Since visiting Berlin in 2013, Patricia knew the city would one day be her home, but it wasn’t until 2018 when she was in town for the natural wine fair RAW, that she saw firsthand how the city’s gastronomy industry had transformed into something thrilling. She shot off emails to several wine bars, restaurants, and shops around the city, before getting an internship offer from natural wine shop Viniculture. But gastronomy beckoned and it was hard to ignore.
“I wanted to have more interaction with guests and see their eyes light up when they tasted the wine. It’s different from selling someone a bottle versus watching them take that first sip.“
After a quick stint at the now-shuttered Palsta, Patricia started at Hallmann & Klee in February 2020. “It was the first time I got to have full control over all pairings and the beverage program.” And when allowed to truly, for the first time in her career, soar, that’s exactly what she did.
“Hallmann & Klee became a place where I was able to spread my wings and experiment and push myself. I have free reign to do what I want and I’m especially thankful to [Hallmann und Klee co-owner] Sarah Hallmann for giving me that opportunity. We’re constantly talking about how to reinvent ourselves and how to push ourselves to be better.” This level of dedication has propelled Hallmann & Klee from a neighborhood brunch spot to a casual fine-dining bright spot in the Berlin gastronomy scene.
And that experience trickles out to the entire Hallmann & Klee team and thus to the guests.
Patricia was always enthusiastic about tasting and describing wine, but the last few years of overseeing Hallmann & Klee’s beverage program has instilled in her a newfound sense of confidence. “Of course, self-doubt happens, but at this point, I can say I trust my palate. I know what I taste. I know what I’m smelling. I know what I’m tasting.”
The perception of natural wine is evolving…gone are the days when natural wine is synonymous with bottles that pros would consider flawed. And for Patricia, that’s one of the many formidable changes happening in the wine industry. She’s also noticed more women and increased accountability in the industry, as well as guests and other gastronomy professionals observing healthier drinking patterns – less drinking and more enthusiasm over alcohol-free pairing options. But the main change is that sommeliers are more aware of climate change than ever; they’re asking winemakers questions to determine their sustainability level while climate change is making it more difficult to predict what a wine might be like.
“If it’s a hot summer, they have to harvest those grapes mid-August so they don’t get too ripe. But if a grape ripens too fast, there’s still a greenness to it. So it also means the winemakers have to guess.
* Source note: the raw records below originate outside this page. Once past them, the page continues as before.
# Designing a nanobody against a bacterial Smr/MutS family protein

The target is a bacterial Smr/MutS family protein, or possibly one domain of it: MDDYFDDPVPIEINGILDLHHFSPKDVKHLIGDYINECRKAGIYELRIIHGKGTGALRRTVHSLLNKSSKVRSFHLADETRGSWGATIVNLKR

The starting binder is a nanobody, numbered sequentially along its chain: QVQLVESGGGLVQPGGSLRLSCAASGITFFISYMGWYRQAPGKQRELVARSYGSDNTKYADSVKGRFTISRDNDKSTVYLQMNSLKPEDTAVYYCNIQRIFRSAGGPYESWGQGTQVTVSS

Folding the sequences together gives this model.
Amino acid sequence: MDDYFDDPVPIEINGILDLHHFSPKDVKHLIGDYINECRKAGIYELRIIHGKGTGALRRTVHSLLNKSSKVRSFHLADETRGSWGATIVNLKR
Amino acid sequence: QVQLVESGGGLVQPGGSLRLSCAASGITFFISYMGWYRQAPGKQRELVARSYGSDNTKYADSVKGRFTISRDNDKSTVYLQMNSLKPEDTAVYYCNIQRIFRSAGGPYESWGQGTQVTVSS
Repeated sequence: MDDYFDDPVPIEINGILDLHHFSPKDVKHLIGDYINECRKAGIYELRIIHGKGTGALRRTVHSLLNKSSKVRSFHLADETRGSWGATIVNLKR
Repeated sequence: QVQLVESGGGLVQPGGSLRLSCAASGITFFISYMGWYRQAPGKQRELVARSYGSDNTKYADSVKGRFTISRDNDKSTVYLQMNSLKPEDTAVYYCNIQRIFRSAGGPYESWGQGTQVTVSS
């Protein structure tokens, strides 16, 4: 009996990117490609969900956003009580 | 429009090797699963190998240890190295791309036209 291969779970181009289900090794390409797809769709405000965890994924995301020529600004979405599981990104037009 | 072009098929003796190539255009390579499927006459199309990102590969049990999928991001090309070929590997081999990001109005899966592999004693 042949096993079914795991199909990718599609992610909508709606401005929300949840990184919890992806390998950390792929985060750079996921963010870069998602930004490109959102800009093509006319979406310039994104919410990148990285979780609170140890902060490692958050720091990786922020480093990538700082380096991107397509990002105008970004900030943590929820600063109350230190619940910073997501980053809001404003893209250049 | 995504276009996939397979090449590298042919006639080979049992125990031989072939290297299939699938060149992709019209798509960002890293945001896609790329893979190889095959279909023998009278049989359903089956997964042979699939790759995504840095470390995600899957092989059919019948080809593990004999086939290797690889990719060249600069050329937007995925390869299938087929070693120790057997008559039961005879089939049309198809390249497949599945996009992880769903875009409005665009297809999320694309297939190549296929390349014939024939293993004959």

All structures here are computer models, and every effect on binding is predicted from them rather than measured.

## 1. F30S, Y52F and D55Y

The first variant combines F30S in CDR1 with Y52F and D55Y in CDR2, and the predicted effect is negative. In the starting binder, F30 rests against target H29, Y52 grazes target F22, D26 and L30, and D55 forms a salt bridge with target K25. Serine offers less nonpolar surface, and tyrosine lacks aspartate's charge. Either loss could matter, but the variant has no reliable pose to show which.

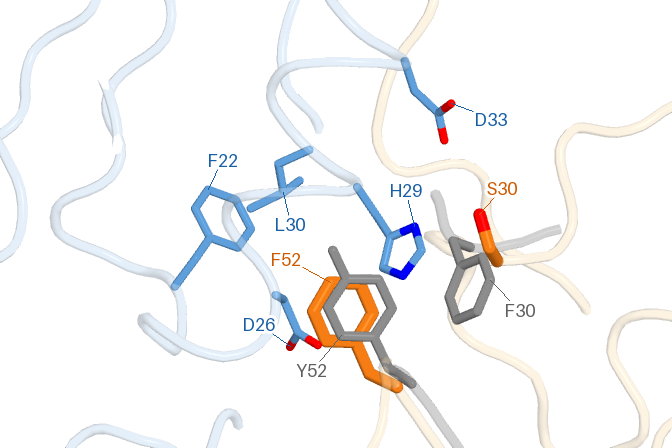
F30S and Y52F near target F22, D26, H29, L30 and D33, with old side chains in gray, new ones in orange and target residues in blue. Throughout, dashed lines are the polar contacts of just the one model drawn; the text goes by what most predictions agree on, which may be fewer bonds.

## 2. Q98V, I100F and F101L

Instead of having a norm, a set standard, they’re like, If you harvest early, then maybe the acidity has not had time or the sweetness has not had time, or the tannins, or the fact that some things are off balance.
Taking a step back from drinking has allowed Patricia to be even more discerning at tastings and think about the wine world with a critical lens. If Patricia had it her way, we’d focus on remarkable wine, instead of worshiping certain producers and over applauded regions. “It makes me sad that we can’t just close our eyes and not think about where the wine comes from. We should just taste the wine itself and really respect it for what it is versus where it came from.”
Those opting for temperance, whether for the evening or long term, can choose Hallman & Klee’s alcohol-free pairing, which is maintained by restaurant manager, Janine Woltaire. Abstaining, after all, isn’t about giving up, but gaining. “It was a personal choice. It’s something I had been thinking about. I’m not one to preach to anyone about the benefits of not drinking. Anyone can Google that, but I feel great. And now that feeling of being buzzed is something I don’t need to socialize.”
And for Patricia, the opportunity to continue doing what she loves, while feeling better is a bonafide boon. Her philosophy, that wine should be approachable, not scary, and is best served with good food and great friends, is one she stands by.
It’s just fermented grape juice, after all.